By extension, there may be a set of behaviors that fit better with a voice UI not because they’re easier to build or because the command is statistically more likely to be used but because the mental model works better – turning on lights, music (a key use case for the Echo) or a timer more than handling appointments, perhaps. That is, a device that does one thing and has one command may be the best fit for voice even though it’s theoretically completely open-ended.
There’s a set of contradictions here, I think. Voice UIs look, conceptually, like much more unrestricted and general purpose interfaces than a smartphone, but they’re actually narrower and more single-purpose. They look like less friction than pulling out your phone, unlocking it, loading an app and so on, and they are – but only if you’ve shifted your mental model. They look like the future beyond smartphones, but in their (necessarily) closed, locked-down nature they also look a lot like feature phones or carrier decks.

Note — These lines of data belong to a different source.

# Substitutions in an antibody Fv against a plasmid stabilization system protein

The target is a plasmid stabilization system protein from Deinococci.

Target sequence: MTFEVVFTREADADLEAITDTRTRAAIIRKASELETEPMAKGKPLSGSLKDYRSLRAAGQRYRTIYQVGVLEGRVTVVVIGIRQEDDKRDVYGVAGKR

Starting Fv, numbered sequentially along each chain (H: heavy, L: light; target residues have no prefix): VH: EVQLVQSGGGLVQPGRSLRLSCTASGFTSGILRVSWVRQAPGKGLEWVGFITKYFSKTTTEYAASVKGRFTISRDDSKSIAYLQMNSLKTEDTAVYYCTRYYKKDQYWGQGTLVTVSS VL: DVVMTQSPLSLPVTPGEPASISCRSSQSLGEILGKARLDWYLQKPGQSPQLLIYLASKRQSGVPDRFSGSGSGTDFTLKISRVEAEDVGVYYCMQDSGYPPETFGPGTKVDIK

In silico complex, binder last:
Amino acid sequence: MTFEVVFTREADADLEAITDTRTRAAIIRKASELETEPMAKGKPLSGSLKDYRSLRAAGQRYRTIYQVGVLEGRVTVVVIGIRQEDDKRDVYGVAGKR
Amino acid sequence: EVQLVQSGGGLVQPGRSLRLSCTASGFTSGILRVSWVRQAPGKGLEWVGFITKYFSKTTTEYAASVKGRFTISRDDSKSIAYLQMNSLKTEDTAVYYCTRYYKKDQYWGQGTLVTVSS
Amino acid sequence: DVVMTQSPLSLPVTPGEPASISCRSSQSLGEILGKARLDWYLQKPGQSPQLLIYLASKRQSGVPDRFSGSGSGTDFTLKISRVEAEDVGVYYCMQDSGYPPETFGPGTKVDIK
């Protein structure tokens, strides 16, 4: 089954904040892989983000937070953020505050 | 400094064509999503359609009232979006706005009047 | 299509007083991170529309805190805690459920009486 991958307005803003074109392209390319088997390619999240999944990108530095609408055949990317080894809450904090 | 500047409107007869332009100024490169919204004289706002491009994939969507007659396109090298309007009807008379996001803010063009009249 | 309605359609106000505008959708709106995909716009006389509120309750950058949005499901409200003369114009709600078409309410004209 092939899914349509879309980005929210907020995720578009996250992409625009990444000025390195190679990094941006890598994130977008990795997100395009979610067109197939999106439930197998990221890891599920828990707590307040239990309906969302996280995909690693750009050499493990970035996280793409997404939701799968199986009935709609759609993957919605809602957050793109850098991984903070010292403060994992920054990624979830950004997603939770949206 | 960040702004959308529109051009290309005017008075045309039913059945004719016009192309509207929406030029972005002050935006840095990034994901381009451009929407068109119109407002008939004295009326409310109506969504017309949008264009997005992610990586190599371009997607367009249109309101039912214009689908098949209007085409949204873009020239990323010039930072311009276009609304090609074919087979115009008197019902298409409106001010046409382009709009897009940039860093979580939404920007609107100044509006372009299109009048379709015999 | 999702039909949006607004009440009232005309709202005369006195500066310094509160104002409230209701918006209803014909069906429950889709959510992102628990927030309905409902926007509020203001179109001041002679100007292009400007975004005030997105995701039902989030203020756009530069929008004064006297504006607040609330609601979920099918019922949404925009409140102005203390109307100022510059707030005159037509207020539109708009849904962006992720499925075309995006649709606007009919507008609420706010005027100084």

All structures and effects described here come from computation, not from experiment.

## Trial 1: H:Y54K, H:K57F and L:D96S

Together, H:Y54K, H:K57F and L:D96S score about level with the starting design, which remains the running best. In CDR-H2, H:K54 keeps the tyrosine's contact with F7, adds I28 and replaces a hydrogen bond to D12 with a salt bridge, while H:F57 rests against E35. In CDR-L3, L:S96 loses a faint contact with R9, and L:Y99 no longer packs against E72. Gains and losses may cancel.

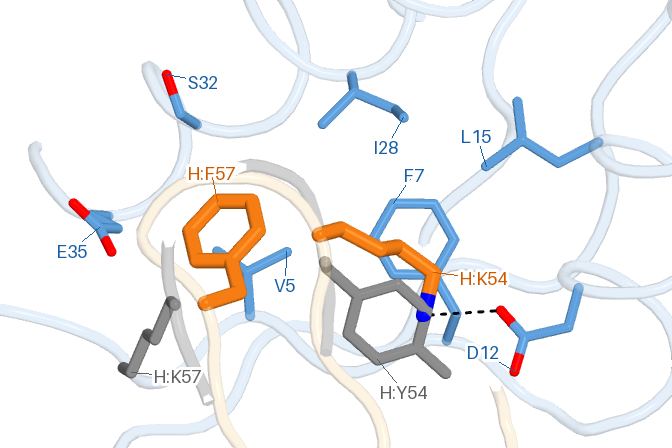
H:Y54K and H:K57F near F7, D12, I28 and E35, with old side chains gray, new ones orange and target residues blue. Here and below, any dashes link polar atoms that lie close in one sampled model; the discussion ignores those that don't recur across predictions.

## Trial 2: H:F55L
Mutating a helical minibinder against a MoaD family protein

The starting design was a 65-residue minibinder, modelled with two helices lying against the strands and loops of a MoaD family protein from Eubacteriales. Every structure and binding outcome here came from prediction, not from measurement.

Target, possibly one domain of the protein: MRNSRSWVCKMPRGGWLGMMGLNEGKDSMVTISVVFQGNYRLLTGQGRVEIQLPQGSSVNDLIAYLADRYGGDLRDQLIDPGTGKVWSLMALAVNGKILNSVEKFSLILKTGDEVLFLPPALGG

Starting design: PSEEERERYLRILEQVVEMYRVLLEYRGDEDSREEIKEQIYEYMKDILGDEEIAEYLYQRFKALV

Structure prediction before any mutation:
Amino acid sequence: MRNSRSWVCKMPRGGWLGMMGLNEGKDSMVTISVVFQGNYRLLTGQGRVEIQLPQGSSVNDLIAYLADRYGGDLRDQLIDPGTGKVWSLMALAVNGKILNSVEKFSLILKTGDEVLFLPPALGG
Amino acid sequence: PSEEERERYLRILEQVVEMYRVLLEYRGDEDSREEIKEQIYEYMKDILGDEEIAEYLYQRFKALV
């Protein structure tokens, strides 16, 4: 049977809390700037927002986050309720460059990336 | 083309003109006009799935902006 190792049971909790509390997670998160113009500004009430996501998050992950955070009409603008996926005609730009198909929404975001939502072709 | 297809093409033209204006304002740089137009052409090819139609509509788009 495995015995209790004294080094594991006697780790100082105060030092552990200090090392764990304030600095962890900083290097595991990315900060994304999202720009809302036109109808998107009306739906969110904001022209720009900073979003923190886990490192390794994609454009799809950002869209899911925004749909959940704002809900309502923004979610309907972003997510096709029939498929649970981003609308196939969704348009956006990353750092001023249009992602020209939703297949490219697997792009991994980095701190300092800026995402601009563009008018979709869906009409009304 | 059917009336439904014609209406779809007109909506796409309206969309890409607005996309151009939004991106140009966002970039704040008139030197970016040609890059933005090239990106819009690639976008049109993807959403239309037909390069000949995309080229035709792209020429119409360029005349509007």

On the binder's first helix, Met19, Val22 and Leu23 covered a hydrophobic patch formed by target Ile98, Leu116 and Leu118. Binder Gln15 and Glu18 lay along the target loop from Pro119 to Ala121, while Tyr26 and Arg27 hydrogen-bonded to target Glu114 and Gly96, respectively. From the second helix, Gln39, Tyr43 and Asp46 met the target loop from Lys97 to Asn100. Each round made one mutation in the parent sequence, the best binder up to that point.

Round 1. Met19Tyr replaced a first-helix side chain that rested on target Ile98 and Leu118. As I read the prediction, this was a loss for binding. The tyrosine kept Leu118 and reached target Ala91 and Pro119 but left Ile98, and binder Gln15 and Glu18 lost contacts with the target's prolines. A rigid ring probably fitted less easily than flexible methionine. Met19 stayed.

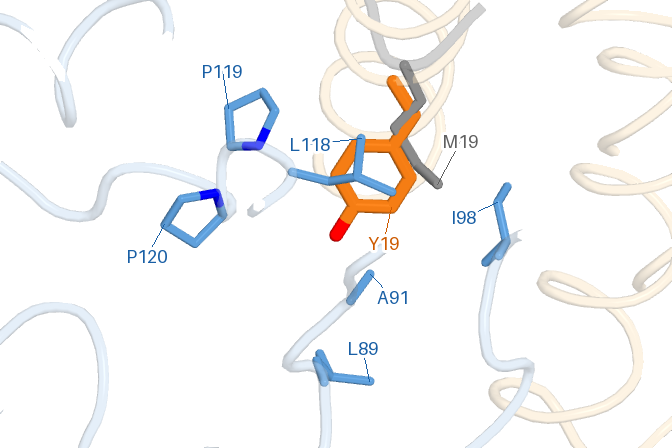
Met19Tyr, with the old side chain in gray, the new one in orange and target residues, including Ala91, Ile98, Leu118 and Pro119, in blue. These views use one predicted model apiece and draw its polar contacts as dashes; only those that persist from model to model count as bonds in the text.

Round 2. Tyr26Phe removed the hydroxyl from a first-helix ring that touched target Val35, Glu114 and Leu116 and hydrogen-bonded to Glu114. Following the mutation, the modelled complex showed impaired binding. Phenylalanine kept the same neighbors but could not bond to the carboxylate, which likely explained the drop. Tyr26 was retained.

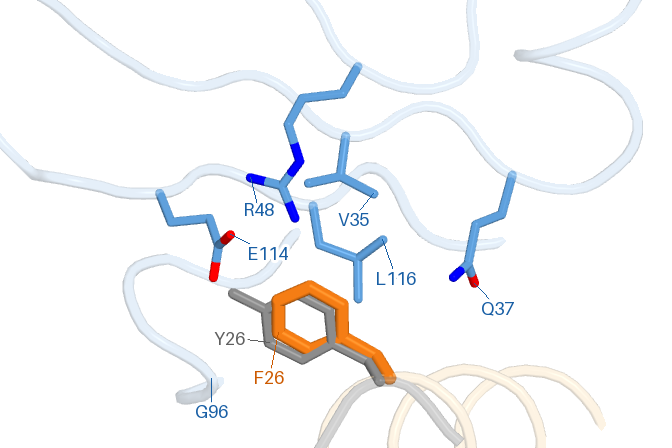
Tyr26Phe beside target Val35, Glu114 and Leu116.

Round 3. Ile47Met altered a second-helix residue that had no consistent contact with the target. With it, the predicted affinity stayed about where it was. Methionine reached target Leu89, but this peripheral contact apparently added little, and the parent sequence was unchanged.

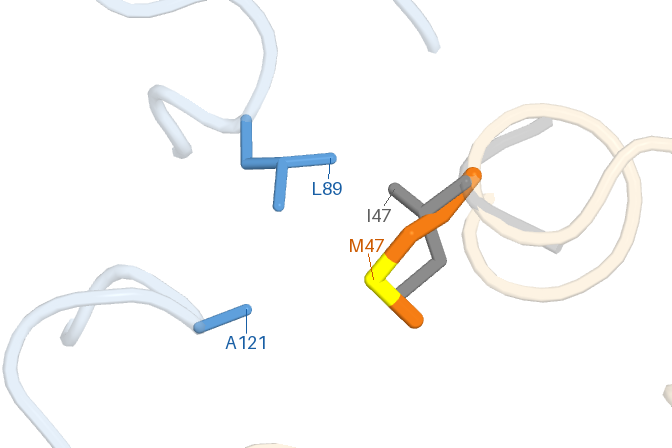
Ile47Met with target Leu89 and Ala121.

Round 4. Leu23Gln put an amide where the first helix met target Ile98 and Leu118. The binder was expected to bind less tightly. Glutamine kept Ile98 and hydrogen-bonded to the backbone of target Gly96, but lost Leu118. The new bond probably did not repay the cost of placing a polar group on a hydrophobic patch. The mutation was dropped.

And they’re a platform, but one that might get worse the bigger the developer ecosystem. This is captured pretty well by the ‘uncanny valley’ concept from computer animation: as a rendering of a person goes from ‘cartoon’ to ‘real person’ there’s a point where increased realism makes it look less rather then more real – making the tech better produces a worse user experience at first.
All of this takes me back to my opening point – that there are a set of reasons why people want voice to be the new thing. One more that I didn’t mention is that, now that Mobile is no longer the hyper-growth sector, the tech industry is casting around looking for the Next Big Thing. I suspect that voice is certainly a big thing, but we’ll have to wait a bit longer for the next platform shift.